* WHAT IS BEING ASKED: Locate every line in the material below that has the word "binding". Copy each of those lines.

* INPUT DATA:
[Start of Attachment]

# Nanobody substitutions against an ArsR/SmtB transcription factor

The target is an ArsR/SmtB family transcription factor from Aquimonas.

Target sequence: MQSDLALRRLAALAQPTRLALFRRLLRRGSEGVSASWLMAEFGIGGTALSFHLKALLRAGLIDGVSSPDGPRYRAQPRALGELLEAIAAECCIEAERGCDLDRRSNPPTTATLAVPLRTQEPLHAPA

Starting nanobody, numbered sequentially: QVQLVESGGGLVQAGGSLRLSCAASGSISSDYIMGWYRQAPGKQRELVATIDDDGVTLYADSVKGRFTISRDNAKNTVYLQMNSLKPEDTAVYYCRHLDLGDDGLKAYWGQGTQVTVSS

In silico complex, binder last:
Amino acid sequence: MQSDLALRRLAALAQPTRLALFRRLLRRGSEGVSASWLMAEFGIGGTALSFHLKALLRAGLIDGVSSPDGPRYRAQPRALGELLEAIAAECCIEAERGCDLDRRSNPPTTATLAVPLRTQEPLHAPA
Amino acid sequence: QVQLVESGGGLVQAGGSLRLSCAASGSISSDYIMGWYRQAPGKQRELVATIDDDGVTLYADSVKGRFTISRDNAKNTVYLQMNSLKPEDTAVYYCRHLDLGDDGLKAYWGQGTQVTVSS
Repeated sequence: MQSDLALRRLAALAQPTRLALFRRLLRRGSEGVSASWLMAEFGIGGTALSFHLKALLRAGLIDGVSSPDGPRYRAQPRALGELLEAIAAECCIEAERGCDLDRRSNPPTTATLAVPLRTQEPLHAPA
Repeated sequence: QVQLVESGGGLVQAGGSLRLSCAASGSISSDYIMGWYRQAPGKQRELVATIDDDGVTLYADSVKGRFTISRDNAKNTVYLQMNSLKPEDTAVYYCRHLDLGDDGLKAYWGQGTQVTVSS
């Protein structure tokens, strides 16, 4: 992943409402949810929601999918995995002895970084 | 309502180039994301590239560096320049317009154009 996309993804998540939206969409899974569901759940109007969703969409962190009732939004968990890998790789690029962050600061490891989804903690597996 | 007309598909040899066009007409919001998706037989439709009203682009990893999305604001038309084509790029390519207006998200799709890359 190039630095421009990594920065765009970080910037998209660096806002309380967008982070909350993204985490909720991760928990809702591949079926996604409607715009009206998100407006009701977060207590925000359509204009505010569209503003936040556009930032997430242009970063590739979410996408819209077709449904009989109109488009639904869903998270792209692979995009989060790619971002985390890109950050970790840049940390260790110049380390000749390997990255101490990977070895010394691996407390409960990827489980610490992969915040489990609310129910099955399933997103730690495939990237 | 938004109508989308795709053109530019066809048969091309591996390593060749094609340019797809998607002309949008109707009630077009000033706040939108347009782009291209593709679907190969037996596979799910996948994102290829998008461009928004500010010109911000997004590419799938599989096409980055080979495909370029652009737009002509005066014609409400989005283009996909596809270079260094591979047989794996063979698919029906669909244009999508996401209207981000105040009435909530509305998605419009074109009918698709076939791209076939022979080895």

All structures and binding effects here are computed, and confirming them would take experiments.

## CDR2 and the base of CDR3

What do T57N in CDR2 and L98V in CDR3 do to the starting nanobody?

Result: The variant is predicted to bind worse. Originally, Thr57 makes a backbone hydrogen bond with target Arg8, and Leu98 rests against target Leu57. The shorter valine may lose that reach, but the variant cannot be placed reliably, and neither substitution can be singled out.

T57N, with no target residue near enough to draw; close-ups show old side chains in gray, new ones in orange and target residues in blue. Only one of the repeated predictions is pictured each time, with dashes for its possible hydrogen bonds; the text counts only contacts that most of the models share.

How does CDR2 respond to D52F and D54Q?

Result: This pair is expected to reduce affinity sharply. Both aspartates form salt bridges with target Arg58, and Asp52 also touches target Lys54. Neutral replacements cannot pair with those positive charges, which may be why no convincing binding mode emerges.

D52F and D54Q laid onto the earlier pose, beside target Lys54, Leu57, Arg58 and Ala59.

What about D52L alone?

[End of Attachment]

* SOLUTION FOR THIS EXERCISE:
All structures and binding effects here are computed, and confirming them would take experiments.
Result: This pair is expected to reduce affinity sharply. Both aspartates form salt bridges with target Arg58, and Asp52 also touches target Lys54. Neutral replacements cannot pair with those positive charges, which may be why no convincing binding mode emerges.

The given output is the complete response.